Assigned task -
Transcribe the records word for word, beginning with the first line and ending with the line that contains "16, 4: 299992269009991992949440998993"; include nothing else.

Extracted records
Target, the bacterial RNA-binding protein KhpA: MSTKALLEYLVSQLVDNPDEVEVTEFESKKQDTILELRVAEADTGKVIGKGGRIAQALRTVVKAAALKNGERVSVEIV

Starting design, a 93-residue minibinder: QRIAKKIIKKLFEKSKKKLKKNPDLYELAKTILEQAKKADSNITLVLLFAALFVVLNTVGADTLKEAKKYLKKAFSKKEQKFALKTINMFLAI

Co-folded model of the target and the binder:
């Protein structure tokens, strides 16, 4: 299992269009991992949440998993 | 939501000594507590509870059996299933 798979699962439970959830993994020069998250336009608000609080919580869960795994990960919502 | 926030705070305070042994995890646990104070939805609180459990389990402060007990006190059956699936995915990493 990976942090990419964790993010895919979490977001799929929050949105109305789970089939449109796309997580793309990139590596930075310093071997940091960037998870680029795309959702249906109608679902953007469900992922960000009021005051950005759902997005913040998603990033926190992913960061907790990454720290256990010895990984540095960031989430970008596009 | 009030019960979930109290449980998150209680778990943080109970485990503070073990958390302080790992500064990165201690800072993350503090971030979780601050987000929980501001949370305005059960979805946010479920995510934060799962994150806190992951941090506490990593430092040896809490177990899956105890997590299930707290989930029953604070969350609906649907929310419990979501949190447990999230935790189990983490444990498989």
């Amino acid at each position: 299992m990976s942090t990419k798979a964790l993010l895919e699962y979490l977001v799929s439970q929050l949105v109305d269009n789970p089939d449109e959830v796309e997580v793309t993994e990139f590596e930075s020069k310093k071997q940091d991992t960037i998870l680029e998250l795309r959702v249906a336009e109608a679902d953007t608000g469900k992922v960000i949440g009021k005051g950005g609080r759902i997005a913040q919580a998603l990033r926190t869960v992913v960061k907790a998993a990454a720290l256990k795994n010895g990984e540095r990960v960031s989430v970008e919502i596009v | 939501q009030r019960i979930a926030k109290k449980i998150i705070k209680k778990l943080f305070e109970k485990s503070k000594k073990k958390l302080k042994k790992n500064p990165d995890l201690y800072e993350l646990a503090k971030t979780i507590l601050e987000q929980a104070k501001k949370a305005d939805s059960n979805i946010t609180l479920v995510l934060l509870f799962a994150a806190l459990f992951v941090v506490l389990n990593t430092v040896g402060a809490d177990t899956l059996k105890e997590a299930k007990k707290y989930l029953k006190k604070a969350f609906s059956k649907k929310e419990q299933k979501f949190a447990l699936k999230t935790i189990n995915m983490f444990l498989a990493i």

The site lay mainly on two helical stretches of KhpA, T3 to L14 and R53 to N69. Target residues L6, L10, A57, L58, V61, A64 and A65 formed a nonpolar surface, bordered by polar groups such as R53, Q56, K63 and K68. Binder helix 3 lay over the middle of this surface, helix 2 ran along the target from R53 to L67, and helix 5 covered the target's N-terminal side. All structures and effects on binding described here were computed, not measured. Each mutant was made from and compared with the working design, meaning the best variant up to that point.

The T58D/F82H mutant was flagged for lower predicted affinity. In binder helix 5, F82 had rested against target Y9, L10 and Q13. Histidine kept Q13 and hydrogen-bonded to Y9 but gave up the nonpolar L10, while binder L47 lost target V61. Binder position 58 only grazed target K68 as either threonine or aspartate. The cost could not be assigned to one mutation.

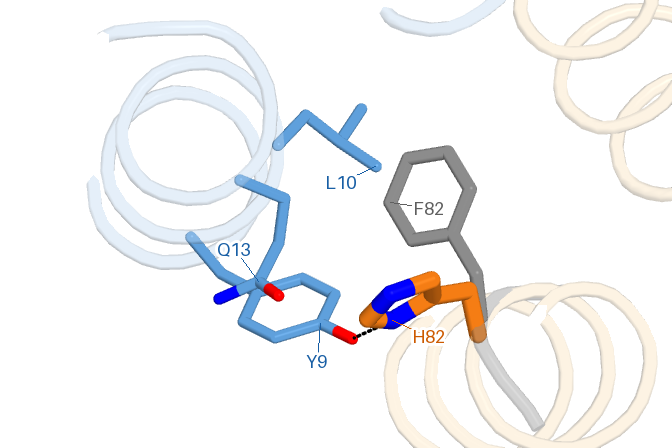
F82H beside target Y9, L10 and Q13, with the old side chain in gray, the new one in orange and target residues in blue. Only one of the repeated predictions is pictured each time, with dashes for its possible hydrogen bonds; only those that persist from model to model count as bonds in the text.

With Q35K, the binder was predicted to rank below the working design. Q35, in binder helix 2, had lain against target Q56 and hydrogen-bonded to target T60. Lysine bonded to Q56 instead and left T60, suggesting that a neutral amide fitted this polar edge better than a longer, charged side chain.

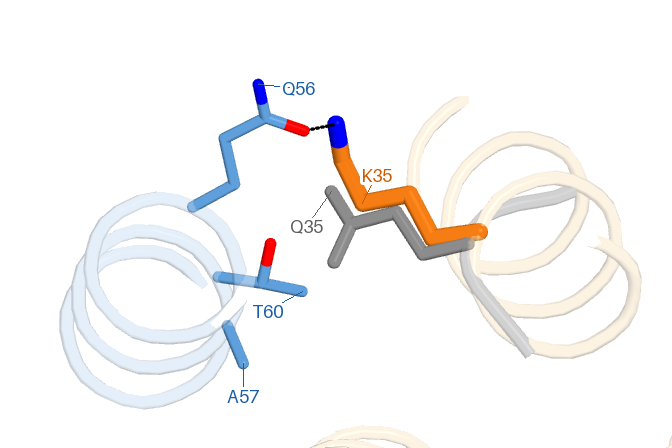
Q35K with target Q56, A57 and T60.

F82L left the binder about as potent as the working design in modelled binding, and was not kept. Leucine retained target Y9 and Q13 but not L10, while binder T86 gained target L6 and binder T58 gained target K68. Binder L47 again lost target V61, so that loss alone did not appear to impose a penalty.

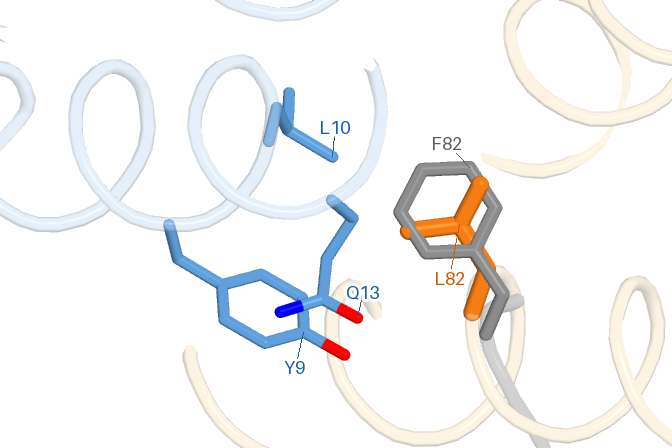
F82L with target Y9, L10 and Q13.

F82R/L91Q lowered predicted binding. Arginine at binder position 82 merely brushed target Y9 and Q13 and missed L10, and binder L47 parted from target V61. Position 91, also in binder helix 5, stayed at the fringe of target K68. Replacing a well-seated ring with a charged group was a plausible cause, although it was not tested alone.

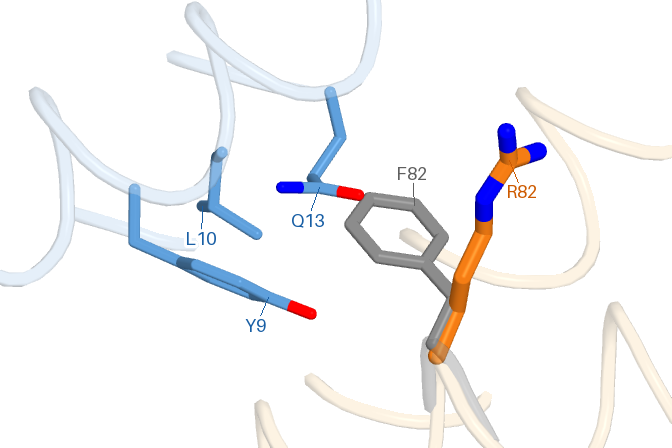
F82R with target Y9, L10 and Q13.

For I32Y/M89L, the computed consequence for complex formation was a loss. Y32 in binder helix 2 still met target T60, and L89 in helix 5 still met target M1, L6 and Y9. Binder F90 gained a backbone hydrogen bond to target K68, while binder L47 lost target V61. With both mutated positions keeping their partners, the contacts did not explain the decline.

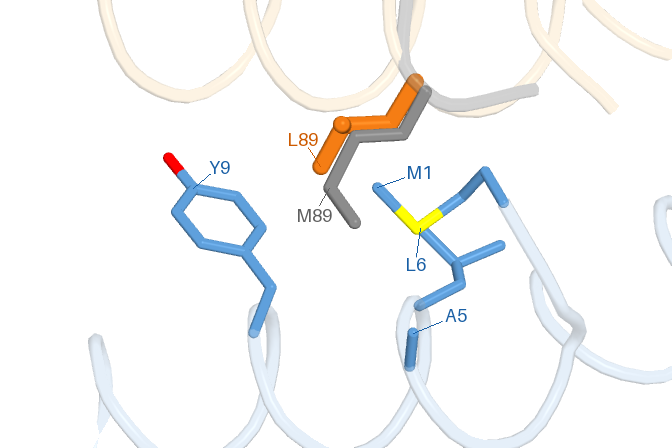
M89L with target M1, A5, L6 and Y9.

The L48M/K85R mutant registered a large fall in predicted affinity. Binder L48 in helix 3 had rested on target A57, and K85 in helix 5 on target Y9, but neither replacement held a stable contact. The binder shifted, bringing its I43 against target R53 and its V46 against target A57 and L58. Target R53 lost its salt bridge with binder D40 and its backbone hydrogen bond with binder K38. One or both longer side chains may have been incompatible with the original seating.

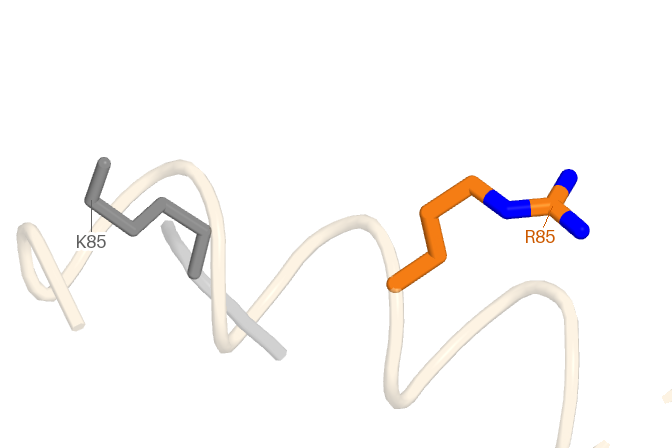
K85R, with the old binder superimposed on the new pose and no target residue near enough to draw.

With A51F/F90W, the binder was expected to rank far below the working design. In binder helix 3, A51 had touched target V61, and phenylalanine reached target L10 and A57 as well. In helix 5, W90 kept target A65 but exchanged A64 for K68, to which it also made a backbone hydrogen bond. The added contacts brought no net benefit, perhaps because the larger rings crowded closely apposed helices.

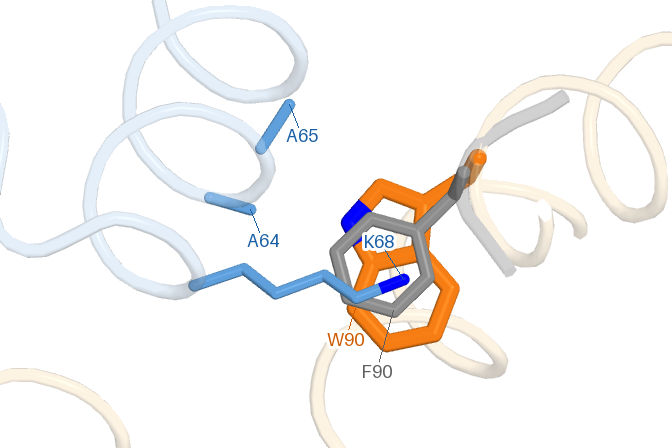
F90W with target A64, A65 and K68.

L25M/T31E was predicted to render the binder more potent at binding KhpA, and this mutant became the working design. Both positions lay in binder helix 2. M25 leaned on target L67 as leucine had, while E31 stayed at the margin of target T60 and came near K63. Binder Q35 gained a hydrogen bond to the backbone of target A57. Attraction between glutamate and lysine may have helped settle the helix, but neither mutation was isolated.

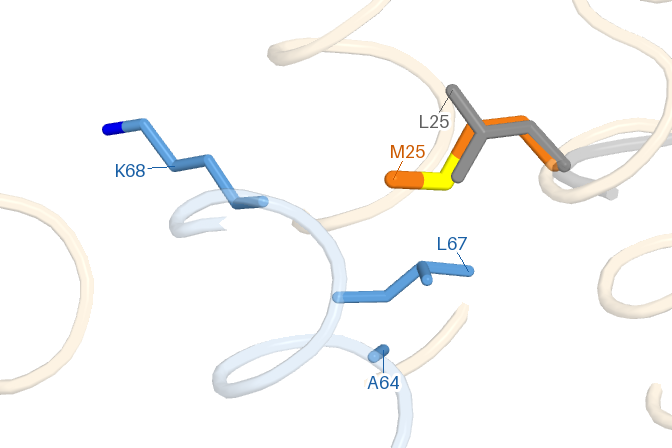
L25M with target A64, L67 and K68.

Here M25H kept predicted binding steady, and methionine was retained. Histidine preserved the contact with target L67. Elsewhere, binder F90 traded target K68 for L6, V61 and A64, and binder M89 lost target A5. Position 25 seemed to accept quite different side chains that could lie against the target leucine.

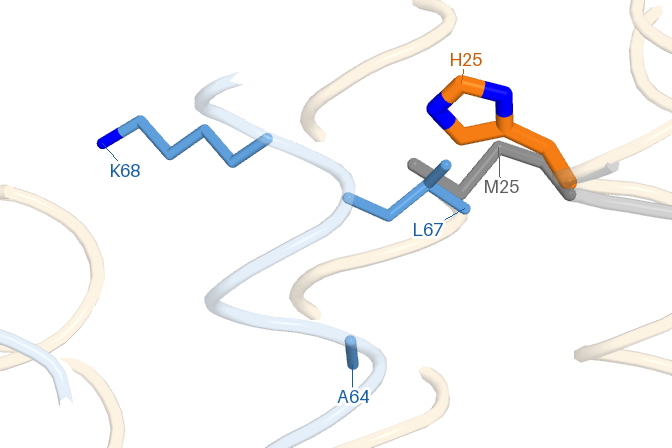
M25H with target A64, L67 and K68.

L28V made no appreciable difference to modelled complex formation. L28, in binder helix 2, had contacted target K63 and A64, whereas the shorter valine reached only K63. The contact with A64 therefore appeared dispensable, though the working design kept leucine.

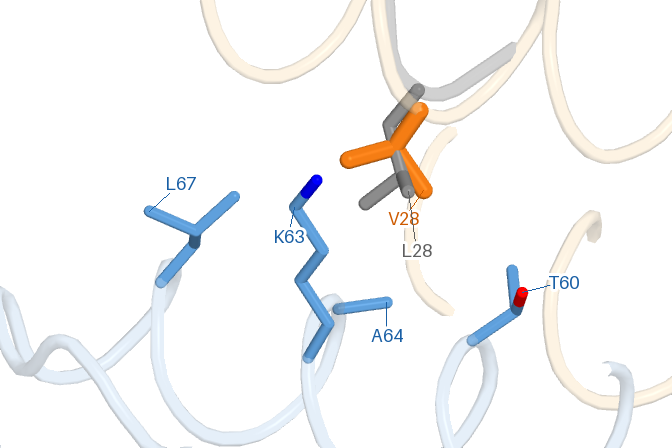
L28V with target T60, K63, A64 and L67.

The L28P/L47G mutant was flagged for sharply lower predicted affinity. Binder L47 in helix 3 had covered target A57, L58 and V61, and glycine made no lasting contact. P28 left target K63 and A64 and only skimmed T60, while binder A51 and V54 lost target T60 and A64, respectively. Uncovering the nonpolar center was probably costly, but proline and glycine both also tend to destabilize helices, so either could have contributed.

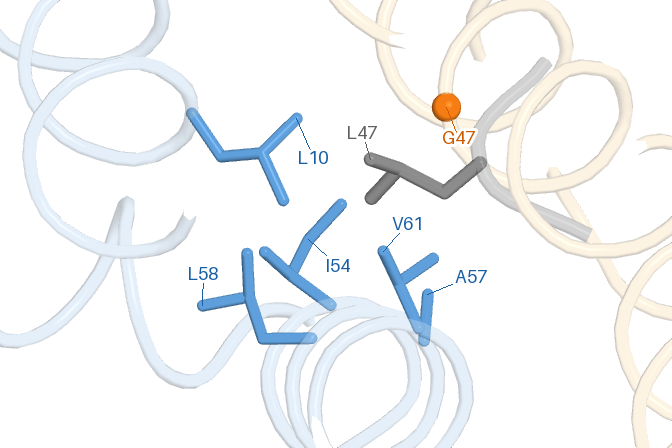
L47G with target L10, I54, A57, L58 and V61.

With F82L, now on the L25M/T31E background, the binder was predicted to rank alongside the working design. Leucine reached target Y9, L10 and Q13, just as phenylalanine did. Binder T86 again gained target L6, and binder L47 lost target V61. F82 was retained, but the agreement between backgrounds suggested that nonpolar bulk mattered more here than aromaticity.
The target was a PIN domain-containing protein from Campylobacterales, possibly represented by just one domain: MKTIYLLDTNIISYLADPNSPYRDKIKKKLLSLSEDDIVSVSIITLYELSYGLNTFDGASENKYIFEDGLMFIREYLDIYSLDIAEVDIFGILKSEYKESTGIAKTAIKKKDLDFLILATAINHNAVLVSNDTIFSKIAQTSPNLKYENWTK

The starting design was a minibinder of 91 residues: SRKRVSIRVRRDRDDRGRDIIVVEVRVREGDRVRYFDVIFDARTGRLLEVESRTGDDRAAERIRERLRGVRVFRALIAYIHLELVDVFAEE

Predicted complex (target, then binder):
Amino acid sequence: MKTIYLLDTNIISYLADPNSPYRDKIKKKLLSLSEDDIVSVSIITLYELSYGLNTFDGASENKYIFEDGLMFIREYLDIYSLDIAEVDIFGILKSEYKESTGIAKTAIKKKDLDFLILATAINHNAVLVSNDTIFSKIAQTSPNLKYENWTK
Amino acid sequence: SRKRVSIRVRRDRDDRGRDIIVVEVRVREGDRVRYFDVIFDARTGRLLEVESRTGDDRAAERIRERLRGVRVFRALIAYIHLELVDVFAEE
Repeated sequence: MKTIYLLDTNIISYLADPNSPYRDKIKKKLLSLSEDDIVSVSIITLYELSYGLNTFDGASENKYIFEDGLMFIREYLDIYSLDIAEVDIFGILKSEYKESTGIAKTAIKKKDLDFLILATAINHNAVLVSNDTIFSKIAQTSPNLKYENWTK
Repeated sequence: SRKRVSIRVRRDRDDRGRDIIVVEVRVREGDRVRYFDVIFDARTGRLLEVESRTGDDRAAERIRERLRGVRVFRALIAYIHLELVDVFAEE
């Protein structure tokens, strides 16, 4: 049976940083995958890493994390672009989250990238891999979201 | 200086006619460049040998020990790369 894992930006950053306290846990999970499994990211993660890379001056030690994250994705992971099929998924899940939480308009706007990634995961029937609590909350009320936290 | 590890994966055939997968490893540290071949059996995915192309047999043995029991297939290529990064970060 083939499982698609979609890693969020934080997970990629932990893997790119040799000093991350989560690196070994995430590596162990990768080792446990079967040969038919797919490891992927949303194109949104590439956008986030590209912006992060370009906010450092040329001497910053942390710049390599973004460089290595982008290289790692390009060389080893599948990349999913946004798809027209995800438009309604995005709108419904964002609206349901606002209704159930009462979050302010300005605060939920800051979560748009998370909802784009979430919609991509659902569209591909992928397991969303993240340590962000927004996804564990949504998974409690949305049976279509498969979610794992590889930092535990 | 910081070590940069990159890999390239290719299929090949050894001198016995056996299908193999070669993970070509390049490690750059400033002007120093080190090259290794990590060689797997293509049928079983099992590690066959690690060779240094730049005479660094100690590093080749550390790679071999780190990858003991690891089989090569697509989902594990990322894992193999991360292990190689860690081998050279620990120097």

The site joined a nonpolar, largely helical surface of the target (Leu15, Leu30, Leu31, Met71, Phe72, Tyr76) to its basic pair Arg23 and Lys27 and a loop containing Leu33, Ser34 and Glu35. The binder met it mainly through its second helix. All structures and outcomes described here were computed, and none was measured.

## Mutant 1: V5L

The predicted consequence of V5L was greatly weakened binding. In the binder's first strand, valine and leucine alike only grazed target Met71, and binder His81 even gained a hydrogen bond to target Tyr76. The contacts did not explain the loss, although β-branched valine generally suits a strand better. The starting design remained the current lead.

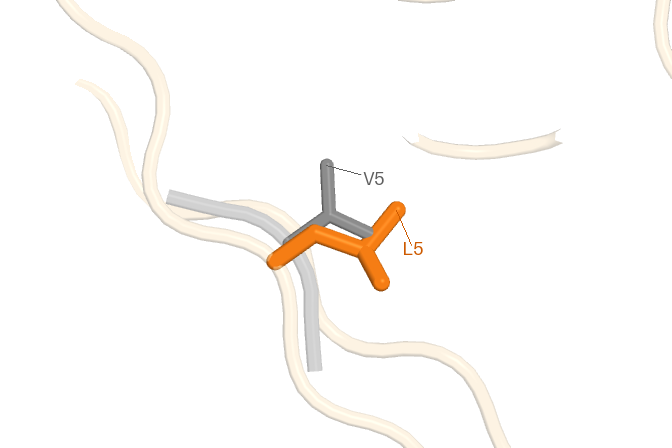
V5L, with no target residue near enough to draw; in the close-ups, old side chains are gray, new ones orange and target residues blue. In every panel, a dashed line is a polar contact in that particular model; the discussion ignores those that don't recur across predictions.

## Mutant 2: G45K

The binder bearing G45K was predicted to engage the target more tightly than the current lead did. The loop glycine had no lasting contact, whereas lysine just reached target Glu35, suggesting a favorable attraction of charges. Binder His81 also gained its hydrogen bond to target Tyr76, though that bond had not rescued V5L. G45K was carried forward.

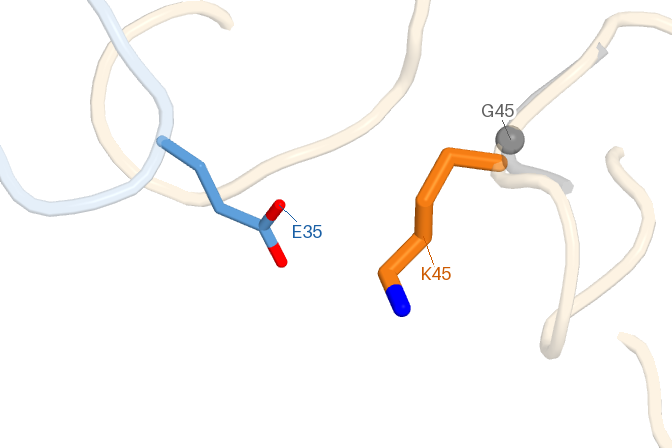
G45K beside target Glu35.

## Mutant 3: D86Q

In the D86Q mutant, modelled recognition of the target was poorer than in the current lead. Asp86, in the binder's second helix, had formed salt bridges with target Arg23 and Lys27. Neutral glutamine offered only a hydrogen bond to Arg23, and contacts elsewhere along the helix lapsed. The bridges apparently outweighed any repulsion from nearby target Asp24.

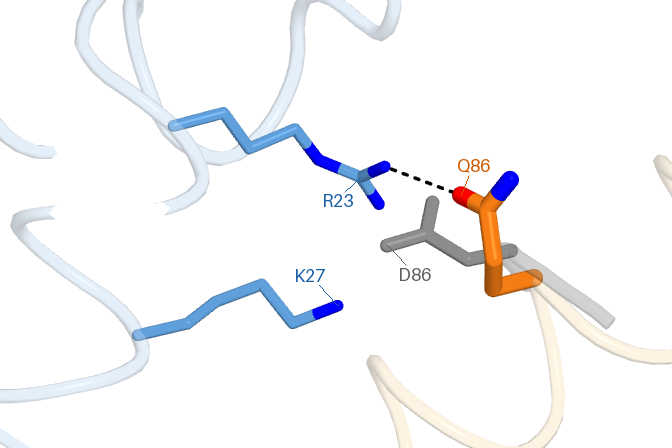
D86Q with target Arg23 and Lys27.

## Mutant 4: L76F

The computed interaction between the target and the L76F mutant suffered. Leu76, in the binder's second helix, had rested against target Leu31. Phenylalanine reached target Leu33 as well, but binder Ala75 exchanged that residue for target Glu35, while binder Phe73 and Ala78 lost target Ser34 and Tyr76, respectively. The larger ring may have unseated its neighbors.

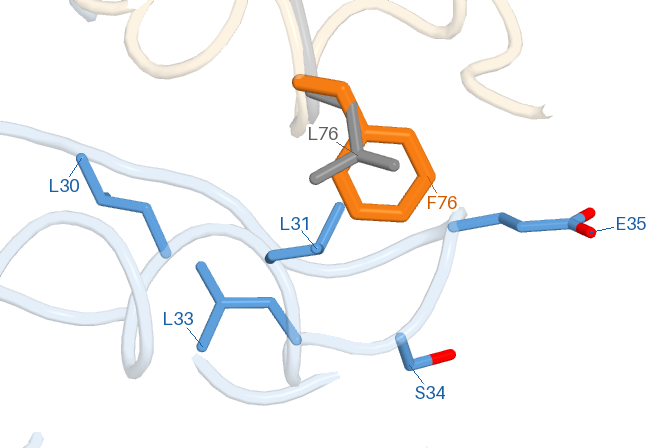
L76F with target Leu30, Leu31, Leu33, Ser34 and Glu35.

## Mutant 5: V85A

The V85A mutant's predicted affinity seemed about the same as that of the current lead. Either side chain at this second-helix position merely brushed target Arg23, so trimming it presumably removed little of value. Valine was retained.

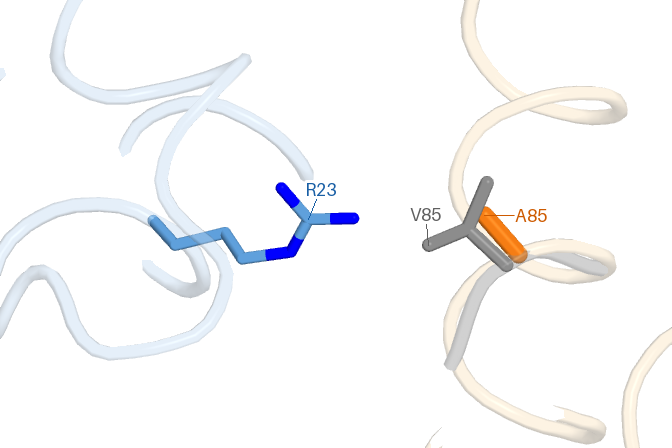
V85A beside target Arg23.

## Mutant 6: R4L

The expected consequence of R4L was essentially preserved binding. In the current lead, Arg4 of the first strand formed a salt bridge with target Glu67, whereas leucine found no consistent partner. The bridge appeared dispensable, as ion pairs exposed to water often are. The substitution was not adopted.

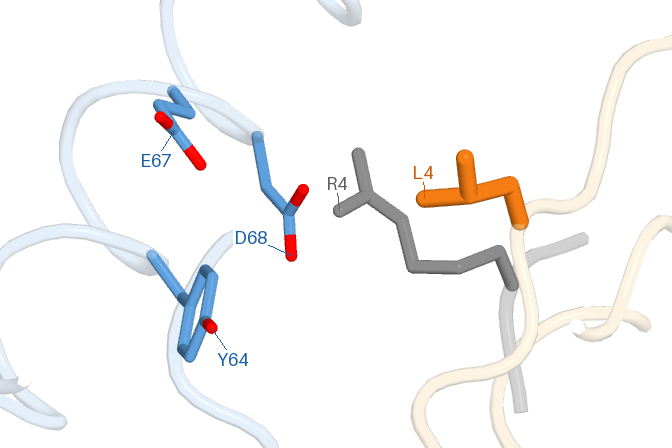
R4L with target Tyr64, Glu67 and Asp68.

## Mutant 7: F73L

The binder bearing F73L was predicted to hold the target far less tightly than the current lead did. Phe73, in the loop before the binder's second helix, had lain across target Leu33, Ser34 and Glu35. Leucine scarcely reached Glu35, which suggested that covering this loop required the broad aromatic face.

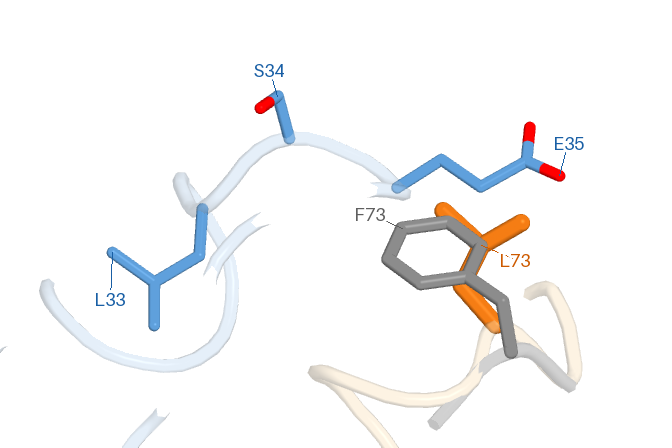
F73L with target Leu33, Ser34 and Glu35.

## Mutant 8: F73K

Exercise result -
Target, the bacterial RNA-binding protein KhpA: MSTKALLEYLVSQLVDNPDEVEVTEFESKKQDTILELRVAEADTGKVIGKGGRIAQALRTVVKAAALKNGERVSVEIV

Starting design, a 93-residue minibinder: QRIAKKIIKKLFEKSKKKLKKNPDLYELAKTILEQAKKADSNITLVLLFAALFVVLNTVGADTLKEAKKYLKKAFSKKEQKFALKTINMFLAI

Co-folded model of the target and the binder:
């Protein structure tokens, strides 16, 4: 299992269009991992949440998993 | 939501000594507590509870059996299933 798979699962439970959830993994020069998250336009608000609080919580869960795994990960919502 | 926030705070305070042994995890646990104070939805609180459990389990402060007990006190059956699936995915990493 990976942090990419964790993010895919979490977001799929929050949105109305789970089939449109796309997580793309990139590596930075310093071997940091960037998870680029795309959702249906109608679902953007469900992922960000009021005051950005759902997005913040998603990033926190992913960061907790990454720290256990010895990984540095960031989430970008596009 | 009030019960979930109290449980998150209680778990943080109970485990503070073990958390302080790992500064990165201690800072993350503090971030979780601050987000929980501001949370305005059960979805946010479920995510934060799962994150806190992951941090506490990593430092040896809490177990899956105890997590299930707290989930029953604070969350609906649907929310419990979501949190447990999230935790189990983490444990498989």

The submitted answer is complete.